**Exercise**
With the images removed, transcribe the listing that follows exactly.

======== Given entries ========

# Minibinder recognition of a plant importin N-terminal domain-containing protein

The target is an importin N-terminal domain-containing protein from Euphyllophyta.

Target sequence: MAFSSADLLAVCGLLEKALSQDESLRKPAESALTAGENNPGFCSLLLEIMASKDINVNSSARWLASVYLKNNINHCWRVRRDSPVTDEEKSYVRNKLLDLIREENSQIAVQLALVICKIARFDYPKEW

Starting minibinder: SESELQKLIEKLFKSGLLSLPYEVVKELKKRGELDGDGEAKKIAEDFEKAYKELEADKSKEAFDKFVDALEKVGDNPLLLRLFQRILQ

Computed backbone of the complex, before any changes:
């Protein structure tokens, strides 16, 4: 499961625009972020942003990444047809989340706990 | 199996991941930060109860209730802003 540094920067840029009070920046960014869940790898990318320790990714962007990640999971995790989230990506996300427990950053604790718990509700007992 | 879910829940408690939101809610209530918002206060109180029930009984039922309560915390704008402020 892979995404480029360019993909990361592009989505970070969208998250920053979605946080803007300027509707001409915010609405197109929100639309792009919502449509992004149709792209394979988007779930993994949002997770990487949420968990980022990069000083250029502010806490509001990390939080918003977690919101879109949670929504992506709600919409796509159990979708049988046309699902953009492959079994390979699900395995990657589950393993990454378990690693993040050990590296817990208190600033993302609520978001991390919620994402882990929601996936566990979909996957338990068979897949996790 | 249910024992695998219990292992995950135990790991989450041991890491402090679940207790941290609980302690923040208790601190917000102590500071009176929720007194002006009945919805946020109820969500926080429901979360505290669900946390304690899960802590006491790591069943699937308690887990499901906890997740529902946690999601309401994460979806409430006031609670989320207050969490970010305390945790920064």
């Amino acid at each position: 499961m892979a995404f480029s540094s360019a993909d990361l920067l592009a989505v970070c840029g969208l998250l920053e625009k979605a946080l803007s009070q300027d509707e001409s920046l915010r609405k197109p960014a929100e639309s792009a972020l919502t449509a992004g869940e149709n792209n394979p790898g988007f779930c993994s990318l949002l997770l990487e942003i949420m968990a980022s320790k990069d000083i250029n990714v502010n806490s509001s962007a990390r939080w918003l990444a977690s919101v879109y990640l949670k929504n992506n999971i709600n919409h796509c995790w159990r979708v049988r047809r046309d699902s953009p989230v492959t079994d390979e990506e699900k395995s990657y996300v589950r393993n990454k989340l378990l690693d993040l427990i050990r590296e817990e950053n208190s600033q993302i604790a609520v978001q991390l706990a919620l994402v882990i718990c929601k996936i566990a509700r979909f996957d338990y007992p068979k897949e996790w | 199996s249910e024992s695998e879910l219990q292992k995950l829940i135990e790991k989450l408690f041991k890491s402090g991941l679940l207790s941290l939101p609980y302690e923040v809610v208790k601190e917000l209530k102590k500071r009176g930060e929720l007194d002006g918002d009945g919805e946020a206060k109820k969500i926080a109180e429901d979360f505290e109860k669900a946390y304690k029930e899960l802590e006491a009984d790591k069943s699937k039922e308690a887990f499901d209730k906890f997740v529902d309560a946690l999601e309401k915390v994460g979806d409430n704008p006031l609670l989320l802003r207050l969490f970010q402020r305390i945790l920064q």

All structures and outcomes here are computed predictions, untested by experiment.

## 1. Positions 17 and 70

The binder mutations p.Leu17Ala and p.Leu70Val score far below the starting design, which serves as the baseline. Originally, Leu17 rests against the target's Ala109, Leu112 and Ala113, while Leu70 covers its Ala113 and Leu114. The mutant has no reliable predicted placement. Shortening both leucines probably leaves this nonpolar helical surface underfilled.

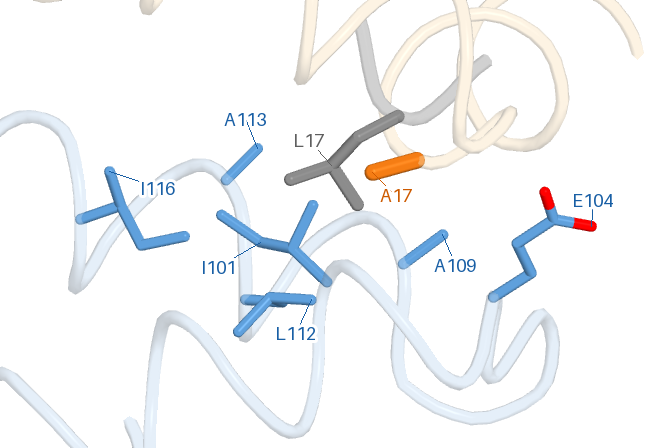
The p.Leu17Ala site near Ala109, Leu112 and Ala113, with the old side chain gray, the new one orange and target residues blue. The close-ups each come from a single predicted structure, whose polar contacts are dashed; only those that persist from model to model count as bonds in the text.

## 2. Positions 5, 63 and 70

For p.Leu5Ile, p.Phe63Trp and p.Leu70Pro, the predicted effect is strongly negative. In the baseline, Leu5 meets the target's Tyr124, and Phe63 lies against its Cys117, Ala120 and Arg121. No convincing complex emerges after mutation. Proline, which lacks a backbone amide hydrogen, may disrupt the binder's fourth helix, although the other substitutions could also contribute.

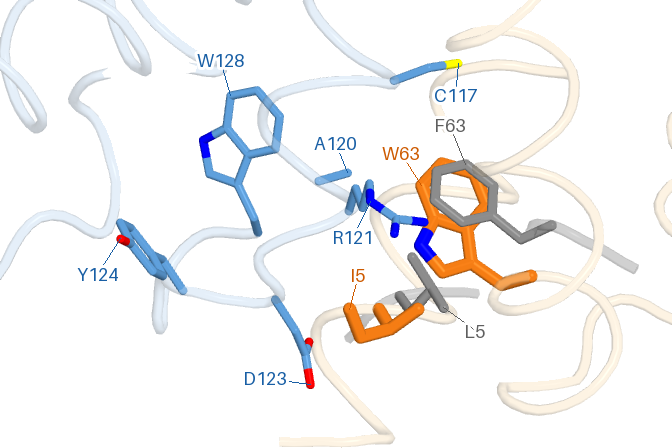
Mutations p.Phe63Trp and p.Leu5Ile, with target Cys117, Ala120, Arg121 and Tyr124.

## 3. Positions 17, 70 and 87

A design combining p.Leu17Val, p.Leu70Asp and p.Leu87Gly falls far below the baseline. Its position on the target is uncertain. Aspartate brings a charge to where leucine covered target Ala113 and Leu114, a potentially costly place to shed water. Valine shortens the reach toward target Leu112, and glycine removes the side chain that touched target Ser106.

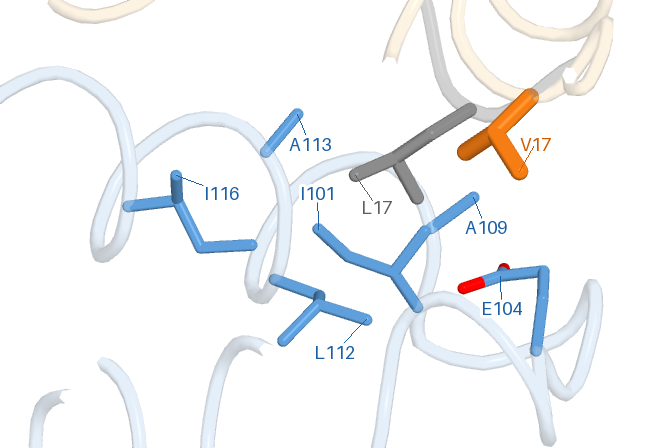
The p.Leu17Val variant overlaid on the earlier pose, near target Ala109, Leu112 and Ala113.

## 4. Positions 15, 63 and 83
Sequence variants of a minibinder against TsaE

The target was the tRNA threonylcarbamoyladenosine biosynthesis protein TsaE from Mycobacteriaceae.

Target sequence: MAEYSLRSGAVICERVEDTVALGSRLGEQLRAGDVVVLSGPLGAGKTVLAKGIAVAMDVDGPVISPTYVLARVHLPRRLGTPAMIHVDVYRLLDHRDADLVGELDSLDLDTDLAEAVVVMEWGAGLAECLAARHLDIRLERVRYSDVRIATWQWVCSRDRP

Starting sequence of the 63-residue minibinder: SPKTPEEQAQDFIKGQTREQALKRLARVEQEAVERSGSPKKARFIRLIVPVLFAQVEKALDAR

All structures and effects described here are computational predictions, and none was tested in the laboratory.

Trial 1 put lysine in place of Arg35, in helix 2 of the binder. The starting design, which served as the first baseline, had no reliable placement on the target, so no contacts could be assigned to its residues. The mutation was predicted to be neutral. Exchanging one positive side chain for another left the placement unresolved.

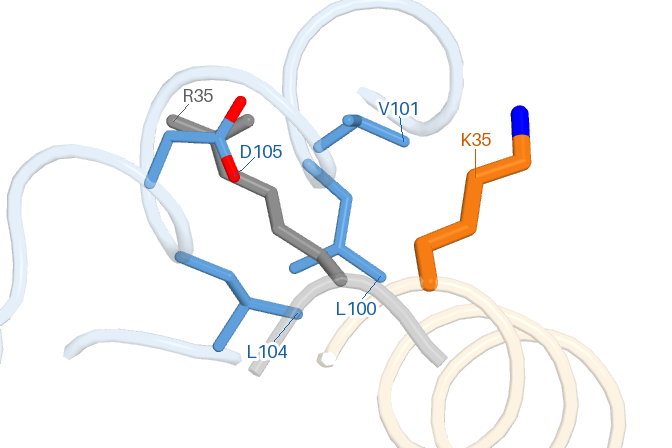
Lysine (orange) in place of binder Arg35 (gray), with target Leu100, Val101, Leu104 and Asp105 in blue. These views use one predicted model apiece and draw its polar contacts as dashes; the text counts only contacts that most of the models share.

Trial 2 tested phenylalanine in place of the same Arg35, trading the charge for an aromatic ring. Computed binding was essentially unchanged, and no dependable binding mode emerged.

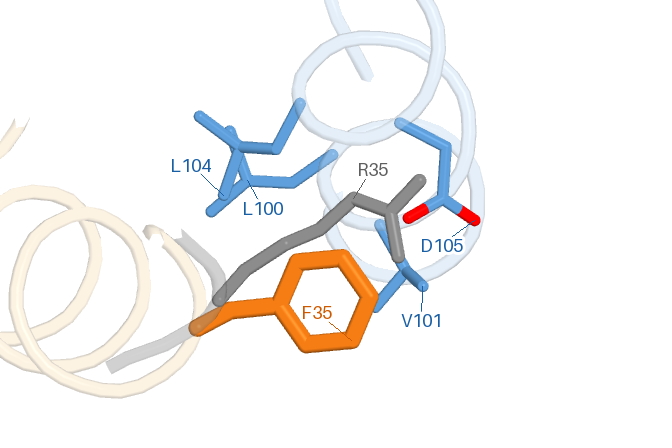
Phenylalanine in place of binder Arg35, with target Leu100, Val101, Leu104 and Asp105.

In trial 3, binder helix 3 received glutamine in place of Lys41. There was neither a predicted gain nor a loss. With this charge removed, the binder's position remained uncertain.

========

**Answer to the exercise**
# Minibinder recognition of a plant importin N-terminal domain-containing protein

The target is an importin N-terminal domain-containing protein from Euphyllophyta.

Target sequence: MAFSSADLLAVCGLLEKALSQDESLRKPAESALTAGENNPGFCSLLLEIMASKDINVNSSARWLASVYLKNNINHCWRVRRDSPVTDEEKSYVRNKLLDLIREENSQIAVQLALVICKIARFDYPKEW

Starting minibinder: SESELQKLIEKLFKSGLLSLPYEVVKELKKRGELDGDGEAKKIAEDFEKAYKELEADKSKEAFDKFVDALEKVGDNPLLLRLFQRILQ

Computed backbone of the complex, before any changes:
């Protein structure tokens, strides 16, 4: 499961625009972020942003990444047809989340706990 | 199996991941930060109860209730802003 540094920067840029009070920046960014869940790898990318320790990714962007990640999971995790989230990506996300427990950053604790718990509700007992 | 879910829940408690939101809610209530918002206060109180029930009984039922309560915390704008402020 892979995404480029360019993909990361592009989505970070969208998250920053979605946080803007300027509707001409915010609405197109929100639309792009919502449509992004149709792209394979988007779930993994949002997770990487949420968990980022990069000083250029502010806490509001990390939080918003977690919101879109949670929504992506709600919409796509159990979708049988046309699902953009492959079994390979699900395995990657589950393993990454378990690693993040050990590296817990208190600033993302609520978001991390919620994402882990929601996936566990979909996957338990068979897949996790 | 249910024992695998219990292992995950135990790991989450041991890491402090679940207790941290609980302690923040208790601190917000102590500071009176929720007194002006009945919805946020109820969500926080429901979360505290669900946390304690899960802590006491790591069943699937308690887990499901906890997740529902946690999601309401994460979806409430006031609670989320207050969490970010305390945790920064």
């Amino acid at each position: 499961m892979a995404f480029s540094s360019a993909d990361l920067l592009a989505v970070c840029g969208l998250l920053e625009k979605a946080l803007s009070q300027d509707e001409s920046l915010r609405k197109p960014a929100e639309s792009a972020l919502t449509a992004g869940e149709n792209n394979p790898g988007f779930c993994s990318l949002l997770l990487e942003i949420m968990a980022s320790k990069d000083i250029n990714v502010n806490s509001s962007a990390r939080w918003l990444a977690s919101v879109y990640l949670k929504n992506n999971i709600n919409h796509c995790w159990r979708v049988r047809r046309d699902s953009p989230v492959t079994d390979e990506e699900k395995s990657y996300v589950r393993n990454k989340l378990l690693d993040l427990i050990r590296e817990e950053n208190s600033q993302i604790a609520v978001q991390l706990a919620l994402v882990i718990c929601k996936i566990a509700r979909f996957d338990y007992p068979k897949e996790w | 199996s249910e024992s695998e879910l219990q292992k995950l829940i135990e790991k989450l408690f041991k890491s402090g991941l679940l207790s941290l939101p609980y302690e923040v809610v208790k601190e917000l209530k102590k500071r009176g930060e929720l007194d002006g918002d009945g919805e946020a206060k109820k969500i926080a109180e429901d979360f505290e109860k669900a946390y304690k029930e899960l802590e006491a009984d790591k069943s699937k039922e308690a887990f499901d209730k906890f997740v529902d309560a946690l999601e309401k915390v994460g979806d409430n704008p006031l609670l989320l802003r207050l969490f970010q402020r305390i945790l920064q």

All structures and outcomes here are computed predictions, untested by experiment.

## 1. Positions 17 and 70

The binder mutations p.Leu17Ala and p.Leu70Val score far below the starting design, which serves as the baseline. Originally, Leu17 rests against the target's Ala109, Leu112 and Ala113, while Leu70 covers its Ala113 and Leu114. The mutant has no reliable predicted placement. Shortening both leucines probably leaves this nonpolar helical surface underfilled.

The p.Leu17Ala site near Ala109, Leu112 and Ala113, with the old side chain gray, the new one orange and target residues blue. The close-ups each come from a single predicted structure, whose polar contacts are dashed; only those that persist from model to model count as bonds in the text.

## 2. Positions 5, 63 and 70

For p.Leu5Ile, p.Phe63Trp and p.Leu70Pro, the predicted effect is strongly negative. In the baseline, Leu5 meets the target's Tyr124, and Phe63 lies against its Cys117, Ala120 and Arg121. No convincing complex emerges after mutation. Proline, which lacks a backbone amide hydrogen, may disrupt the binder's fourth helix, although the other substitutions could also contribute.

Mutations p.Phe63Trp and p.Leu5Ile, with target Cys117, Ala120, Arg121 and Tyr124.

## 3. Positions 17, 70 and 87

A design combining p.Leu17Val, p.Leu70Asp and p.Leu87Gly falls far below the baseline. Its position on the target is uncertain. Aspartate brings a charge to where leucine covered target Ala113 and Leu114, a potentially costly place to shed water. Valine shortens the reach toward target Leu112, and glycine removes the side chain that touched target Ser106.

The p.Leu17Val variant overlaid on the earlier pose, near target Ala109, Leu112 and Ala113.

## 4. Positions 15, 63 and 83
Sequence variants of a minibinder against TsaE

The target was the tRNA threonylcarbamoyladenosine biosynthesis protein TsaE from Mycobacteriaceae.

Target sequence: MAEYSLRSGAVICERVEDTVALGSRLGEQLRAGDVVVLSGPLGAGKTVLAKGIAVAMDVDGPVISPTYVLARVHLPRRLGTPAMIHVDVYRLLDHRDADLVGELDSLDLDTDLAEAVVVMEWGAGLAECLAARHLDIRLERVRYSDVRIATWQWVCSRDRP

Starting sequence of the 63-residue minibinder: SPKTPEEQAQDFIKGQTREQALKRLARVEQEAVERSGSPKKARFIRLIVPVLFAQVEKALDAR

All structures and effects described here are computational predictions, and none was tested in the laboratory.

Trial 1 put lysine in place of Arg35, in helix 2 of the binder. The starting design, which served as the first baseline, had no reliable placement on the target, so no contacts could be assigned to its residues. The mutation was predicted to be neutral. Exchanging one positive side chain for another left the placement unresolved.

Lysine (orange) in place of binder Arg35 (gray), with target Leu100, Val101, Leu104 and Asp105 in blue. These views use one predicted model apiece and draw its polar contacts as dashes; the text counts only contacts that most of the models share.

Trial 2 tested phenylalanine in place of the same Arg35, trading the charge for an aromatic ring. Computed binding was essentially unchanged, and no dependable binding mode emerged.

Phenylalanine in place of binder Arg35, with target Leu100, Val101, Leu104 and Asp105.

In trial 3, binder helix 3 received glutamine in place of Lys41. There was neither a predicted gain nor a loss. With this charge removed, the binder's position remained uncertain.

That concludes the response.